Kepolisian Daerah Aceh memusnahkan sabu 404 kilogram. Barang bukti tersebut merupakan hasil penindakan selama 2021. Hal ini ini menunjukkan peredaran sabu di Aceh semakin mengerikan.
Oleh
ZULKARNAINI MASRY
·3 menit baca
BANDA ACEH, KOMPAS — Kepolisian Daerah Aceh memusnahkan sabu 404 kilogram. Barang bukti tersebut merupakan hasil penindakan selama 2021. Hal ini menunjukkan peredaran sabu di Aceh semakin mengerikan.
Kepala Kepolisian Daerah Aceh Inspektur Jenderal Wahyu Widada, Rabu (10/3/2021), mengatakan, kondisi Aceh saat ini sangat memprihatinkan. ”Aceh salah satu daerah yang menjadi pintu masuk narkoba dari luar negeri,” kata Wahyu saat menggelar konferensi pers di Mapolda Aceh.
Wahyu mengatakan, sabu yang masuk ke Aceh dua bentuk dalam kotak dan dalam kemasan teh berbahasa Mandarin. Sabu tersebut berasal dari Myanmar dari Timur Tengah.
Penangkapan terbesar dilakukan pada Rabu, 27 Januari 2021, di Kabupaten Bireuen. Sebanyak 353 kilogram sabu disita polisi dari sebuah kapal nelayan yang digunakan oleh pelaku untuk menyelundupkan barang haram tersebut. Selain menyita barang bukti, polisi juga menangkap 11 tersangka penyelundup barang terlarang itu.
Wahyu menuturkan, peredaran narkoba di Aceh adalah ancaman paling serius bagi generasi muda Aceh. Masa depan mereka akan terancam saat menggunakan narkoba.

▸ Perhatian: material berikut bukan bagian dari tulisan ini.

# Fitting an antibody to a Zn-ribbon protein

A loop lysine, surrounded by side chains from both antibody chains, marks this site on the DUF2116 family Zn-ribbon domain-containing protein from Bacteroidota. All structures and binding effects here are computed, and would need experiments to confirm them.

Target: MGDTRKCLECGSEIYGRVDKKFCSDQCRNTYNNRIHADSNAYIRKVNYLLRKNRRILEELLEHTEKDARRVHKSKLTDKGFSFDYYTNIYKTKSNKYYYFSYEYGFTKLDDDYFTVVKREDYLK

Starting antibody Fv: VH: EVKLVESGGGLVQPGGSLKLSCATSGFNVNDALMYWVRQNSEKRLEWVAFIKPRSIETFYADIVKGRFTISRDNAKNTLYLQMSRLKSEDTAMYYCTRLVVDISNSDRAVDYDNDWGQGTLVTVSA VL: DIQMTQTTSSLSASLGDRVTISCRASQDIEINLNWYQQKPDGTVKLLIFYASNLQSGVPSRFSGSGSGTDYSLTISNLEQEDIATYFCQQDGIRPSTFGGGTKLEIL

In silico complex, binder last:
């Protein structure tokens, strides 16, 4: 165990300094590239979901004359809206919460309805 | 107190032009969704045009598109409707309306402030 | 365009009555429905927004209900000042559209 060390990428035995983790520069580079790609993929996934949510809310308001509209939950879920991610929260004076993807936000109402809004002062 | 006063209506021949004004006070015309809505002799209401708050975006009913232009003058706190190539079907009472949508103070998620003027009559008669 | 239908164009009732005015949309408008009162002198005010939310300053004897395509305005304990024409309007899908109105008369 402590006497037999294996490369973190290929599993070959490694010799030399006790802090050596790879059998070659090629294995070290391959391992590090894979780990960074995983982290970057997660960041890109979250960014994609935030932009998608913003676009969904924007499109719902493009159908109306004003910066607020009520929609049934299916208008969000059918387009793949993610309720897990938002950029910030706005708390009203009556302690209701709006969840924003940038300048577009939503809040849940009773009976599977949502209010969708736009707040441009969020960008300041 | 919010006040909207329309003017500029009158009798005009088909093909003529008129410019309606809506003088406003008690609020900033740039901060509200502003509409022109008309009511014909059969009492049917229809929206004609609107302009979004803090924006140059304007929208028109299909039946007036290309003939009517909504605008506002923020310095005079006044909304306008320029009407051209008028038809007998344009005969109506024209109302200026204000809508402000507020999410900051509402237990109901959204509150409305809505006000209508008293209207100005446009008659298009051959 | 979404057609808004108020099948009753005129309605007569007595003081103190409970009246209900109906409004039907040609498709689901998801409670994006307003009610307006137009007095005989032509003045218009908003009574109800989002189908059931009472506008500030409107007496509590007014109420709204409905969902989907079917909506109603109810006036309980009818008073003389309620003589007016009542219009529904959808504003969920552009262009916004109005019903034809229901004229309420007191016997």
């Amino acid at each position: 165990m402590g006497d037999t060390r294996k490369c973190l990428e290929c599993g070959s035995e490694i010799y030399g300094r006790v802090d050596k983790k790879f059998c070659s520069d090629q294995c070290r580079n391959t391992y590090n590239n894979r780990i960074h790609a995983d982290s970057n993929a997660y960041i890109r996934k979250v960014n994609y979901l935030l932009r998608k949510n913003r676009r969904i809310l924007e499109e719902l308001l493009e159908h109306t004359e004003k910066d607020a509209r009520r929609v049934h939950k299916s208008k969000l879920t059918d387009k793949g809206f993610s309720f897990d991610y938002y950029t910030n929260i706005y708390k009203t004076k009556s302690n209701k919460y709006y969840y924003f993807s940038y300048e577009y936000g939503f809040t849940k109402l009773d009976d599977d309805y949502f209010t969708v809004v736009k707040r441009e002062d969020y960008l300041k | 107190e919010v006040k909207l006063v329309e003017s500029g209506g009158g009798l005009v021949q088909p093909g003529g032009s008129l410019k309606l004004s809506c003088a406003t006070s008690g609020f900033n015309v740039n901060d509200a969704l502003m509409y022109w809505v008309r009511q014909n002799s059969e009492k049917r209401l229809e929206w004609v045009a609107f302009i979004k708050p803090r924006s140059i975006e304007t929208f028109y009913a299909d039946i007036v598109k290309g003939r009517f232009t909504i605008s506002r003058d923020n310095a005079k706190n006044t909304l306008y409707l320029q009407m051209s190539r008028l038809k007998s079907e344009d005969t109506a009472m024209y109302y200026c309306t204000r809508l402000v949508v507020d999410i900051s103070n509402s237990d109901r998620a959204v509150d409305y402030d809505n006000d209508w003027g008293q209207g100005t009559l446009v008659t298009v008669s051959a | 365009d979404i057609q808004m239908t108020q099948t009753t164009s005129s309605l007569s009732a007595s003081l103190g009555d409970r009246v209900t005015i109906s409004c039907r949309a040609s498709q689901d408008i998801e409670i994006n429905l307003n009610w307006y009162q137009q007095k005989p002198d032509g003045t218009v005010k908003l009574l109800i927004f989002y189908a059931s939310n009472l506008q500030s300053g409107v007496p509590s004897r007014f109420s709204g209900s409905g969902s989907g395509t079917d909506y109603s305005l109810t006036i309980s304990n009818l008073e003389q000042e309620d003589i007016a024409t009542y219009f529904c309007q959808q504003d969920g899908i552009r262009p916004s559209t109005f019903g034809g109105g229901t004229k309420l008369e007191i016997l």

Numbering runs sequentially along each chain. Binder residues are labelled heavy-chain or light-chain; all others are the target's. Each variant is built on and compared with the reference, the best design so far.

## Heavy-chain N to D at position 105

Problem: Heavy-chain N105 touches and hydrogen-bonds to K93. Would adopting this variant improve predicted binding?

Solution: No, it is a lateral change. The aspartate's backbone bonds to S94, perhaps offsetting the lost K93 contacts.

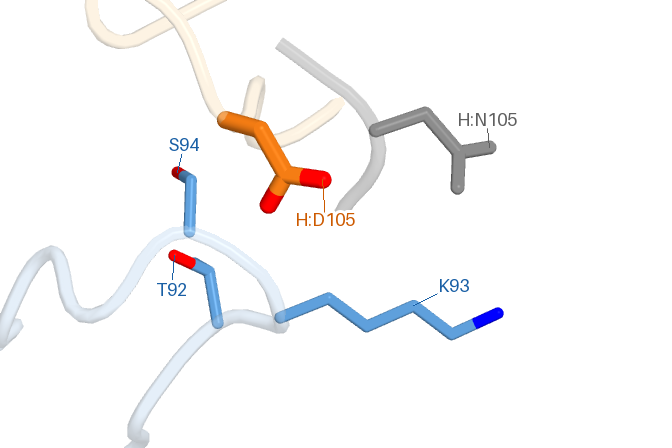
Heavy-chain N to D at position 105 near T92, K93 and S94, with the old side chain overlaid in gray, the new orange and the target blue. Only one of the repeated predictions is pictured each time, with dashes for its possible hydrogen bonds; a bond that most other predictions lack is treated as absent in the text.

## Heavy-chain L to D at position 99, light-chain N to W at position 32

Masyarakat harus mampu bertahan dan melawan dengan demikian peredaran sabu akan kehilangan pasar. (Wahyu Widada)
Sabu yang disita oleh kepolisian dimusnahkan dengan cara di hancurkan menggunakan mesin pengaduk semen. Wahyu mengingatkan warga Aceh agar menyatakan perang terhadap narkoba. ”Masyarakat harus mampu bertahan dan melawan. Dengan demikian, peredaran sabu akan kehilangan pasar,” kata Wahyu.

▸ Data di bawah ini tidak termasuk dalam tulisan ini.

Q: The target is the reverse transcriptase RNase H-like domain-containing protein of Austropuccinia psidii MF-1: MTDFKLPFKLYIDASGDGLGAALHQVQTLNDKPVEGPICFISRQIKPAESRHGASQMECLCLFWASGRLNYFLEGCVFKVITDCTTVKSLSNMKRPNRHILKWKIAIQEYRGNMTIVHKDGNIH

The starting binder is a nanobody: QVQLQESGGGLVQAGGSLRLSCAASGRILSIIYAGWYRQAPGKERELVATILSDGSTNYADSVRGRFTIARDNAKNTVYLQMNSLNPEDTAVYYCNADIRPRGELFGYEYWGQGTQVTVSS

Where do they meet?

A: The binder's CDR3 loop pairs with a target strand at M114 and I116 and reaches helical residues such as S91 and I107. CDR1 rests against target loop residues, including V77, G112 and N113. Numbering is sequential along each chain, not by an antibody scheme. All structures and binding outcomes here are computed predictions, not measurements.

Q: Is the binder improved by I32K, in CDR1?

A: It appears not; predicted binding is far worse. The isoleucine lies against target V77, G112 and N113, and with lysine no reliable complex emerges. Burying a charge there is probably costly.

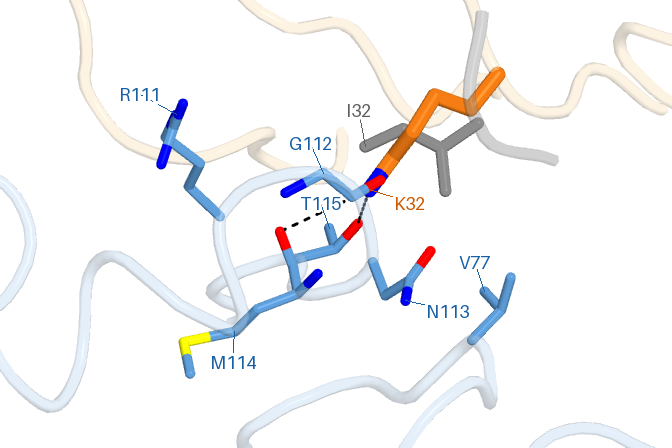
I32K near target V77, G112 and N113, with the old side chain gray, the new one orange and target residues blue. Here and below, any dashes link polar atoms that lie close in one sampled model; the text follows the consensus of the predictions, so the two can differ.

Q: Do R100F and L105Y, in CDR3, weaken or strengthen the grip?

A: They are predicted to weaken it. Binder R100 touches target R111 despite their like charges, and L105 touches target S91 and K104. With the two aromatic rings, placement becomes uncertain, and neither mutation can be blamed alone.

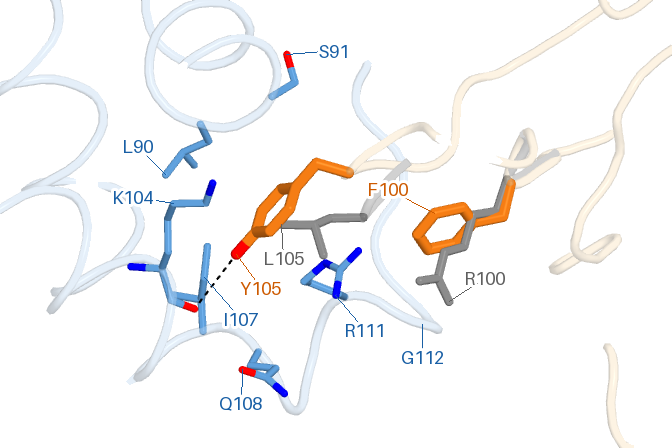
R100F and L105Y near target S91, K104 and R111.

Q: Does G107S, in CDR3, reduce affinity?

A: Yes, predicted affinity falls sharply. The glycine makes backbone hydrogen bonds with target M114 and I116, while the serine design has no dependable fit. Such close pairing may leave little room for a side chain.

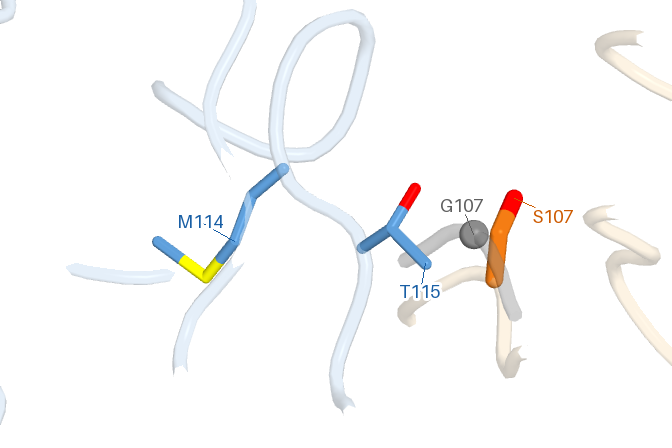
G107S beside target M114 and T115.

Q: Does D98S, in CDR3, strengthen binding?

Wahyu mengatakan, polisi bekerja keras untuk mencegah dan menindak penyalahgunaan narkoba di Aceh. Beberapa pelaku penyelundupan narkoba terpaksa ditembak petugas karena berusaha kabur saat akan ditangkap.

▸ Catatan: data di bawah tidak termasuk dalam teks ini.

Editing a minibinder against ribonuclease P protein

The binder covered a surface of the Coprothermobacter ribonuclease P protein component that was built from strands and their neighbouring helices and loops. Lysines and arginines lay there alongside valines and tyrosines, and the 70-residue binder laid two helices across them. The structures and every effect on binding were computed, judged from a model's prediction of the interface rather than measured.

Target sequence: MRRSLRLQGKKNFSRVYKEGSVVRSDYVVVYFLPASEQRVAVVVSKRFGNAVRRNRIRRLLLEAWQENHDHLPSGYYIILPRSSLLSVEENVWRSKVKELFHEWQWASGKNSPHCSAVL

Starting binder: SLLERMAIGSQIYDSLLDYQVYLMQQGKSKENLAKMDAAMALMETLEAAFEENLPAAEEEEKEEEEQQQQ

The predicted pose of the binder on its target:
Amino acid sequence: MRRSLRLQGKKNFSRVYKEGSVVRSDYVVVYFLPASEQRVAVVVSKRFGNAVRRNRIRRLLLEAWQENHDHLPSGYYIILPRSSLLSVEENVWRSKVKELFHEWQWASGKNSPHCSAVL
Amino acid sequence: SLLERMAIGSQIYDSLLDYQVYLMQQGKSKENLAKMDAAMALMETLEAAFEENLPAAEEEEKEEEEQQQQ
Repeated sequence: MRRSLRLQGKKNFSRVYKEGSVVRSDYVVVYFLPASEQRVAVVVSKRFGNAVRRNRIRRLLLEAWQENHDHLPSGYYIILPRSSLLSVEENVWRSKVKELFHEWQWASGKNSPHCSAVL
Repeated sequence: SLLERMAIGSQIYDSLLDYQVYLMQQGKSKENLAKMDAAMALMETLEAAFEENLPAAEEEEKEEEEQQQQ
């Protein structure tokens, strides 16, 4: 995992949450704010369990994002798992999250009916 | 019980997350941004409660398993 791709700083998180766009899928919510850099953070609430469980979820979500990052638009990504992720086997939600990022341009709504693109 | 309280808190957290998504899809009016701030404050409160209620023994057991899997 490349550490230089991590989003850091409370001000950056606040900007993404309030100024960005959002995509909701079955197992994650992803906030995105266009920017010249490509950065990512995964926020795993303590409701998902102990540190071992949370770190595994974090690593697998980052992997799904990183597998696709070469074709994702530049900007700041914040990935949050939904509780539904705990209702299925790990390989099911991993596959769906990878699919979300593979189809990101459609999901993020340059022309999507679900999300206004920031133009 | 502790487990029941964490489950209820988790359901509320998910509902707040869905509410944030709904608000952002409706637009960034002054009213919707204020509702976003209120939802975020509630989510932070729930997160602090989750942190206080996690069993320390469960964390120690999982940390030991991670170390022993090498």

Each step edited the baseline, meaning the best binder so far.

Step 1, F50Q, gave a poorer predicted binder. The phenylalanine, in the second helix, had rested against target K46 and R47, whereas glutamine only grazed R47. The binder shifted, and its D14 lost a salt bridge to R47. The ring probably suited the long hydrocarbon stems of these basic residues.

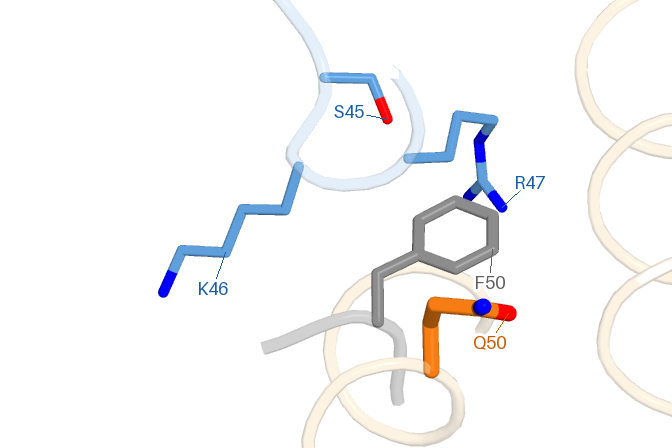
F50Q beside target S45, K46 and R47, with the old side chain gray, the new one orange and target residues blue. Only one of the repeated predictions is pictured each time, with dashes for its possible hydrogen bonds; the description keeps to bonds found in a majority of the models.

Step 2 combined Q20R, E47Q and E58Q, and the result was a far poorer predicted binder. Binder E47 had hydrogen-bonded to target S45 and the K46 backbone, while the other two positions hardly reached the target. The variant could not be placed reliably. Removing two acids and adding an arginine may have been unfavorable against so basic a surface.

Pada 2020 Polda Aceh menangani 1.521 kasus narkoba dengan jumlah tersangka 1.714 orang. Adapun barang bukti yang disita selama 2020 sebanyak 121 kg sabu dan 4.348 butir ekstasi.
Jalur peredaran sabu ke Aceh melalui Selat Malaka. Kawasan pantai utara timur Aceh paling sering dijadikan pintu masuk narkoba. Para pelaku penyelundupan sebagian besar adalah warga Aceh.
Berkaca pada kasus yang ditangani polisi dan Badan Narkotika Nasional Aceh, pelaku penyelundupan dengan berbagai latar belakang, seperti petani, mahasiswa, ibu rumah tangga, bahkan oknum aparat penegak hukum.
Ketahanan keluarga
Ketua Inspirasi Keluarga Anti-narkoba (IKAN) Syahrul Maulidi mengatakan, untuk mencegah penyalahgunaan narkoba di kalangan masyarakat Aceh, ketahanan keluarga harus diperkuat. ”Keluarga adalah benteng terakhir untuk melawan narkoba,” ujar Syahrul.
Syahrul menambahkan, aparatur desa sebagai perpanjangan tangan pemerintah harus berperan besar untuk menghalau peredaran narkoba di desa masing-masing. Syahrul meyakini, jika pemerintahan desa ikut terlibat melawan narkoba, para pengedar tidak akan berani masuk ke desa tersebut.
”Kalau ada orang yang mencurigakan yang terlibat narkoba, segera lapor kepada polisi. Polisi juga harus melindungi warga yang melapor agar mereka merasa aman,” kata Syahrul.
Wakil Ketua Generasi Gemilang Anti Narkoba Kota Banda Aceh Daeng Nauval Firjatullah mengatakan, pemuda menjadi sasaran utama para pengedar sabu. Daeng berharap para pemuda di Aceh tidak terjerumus dalam dunia gelap narkoba.
Daeng menambahkan, pemerintah harus mendukung aktivitas dan kreativitas anak muda supaya mereka memiliki kegiatan positif sehingga tidak terjerumus menggunakan narkoba.
”Ketika pemuda kehilangan kreativitas dan daya pikir, masa depan bangsa ini akan hancur,” ujarnya.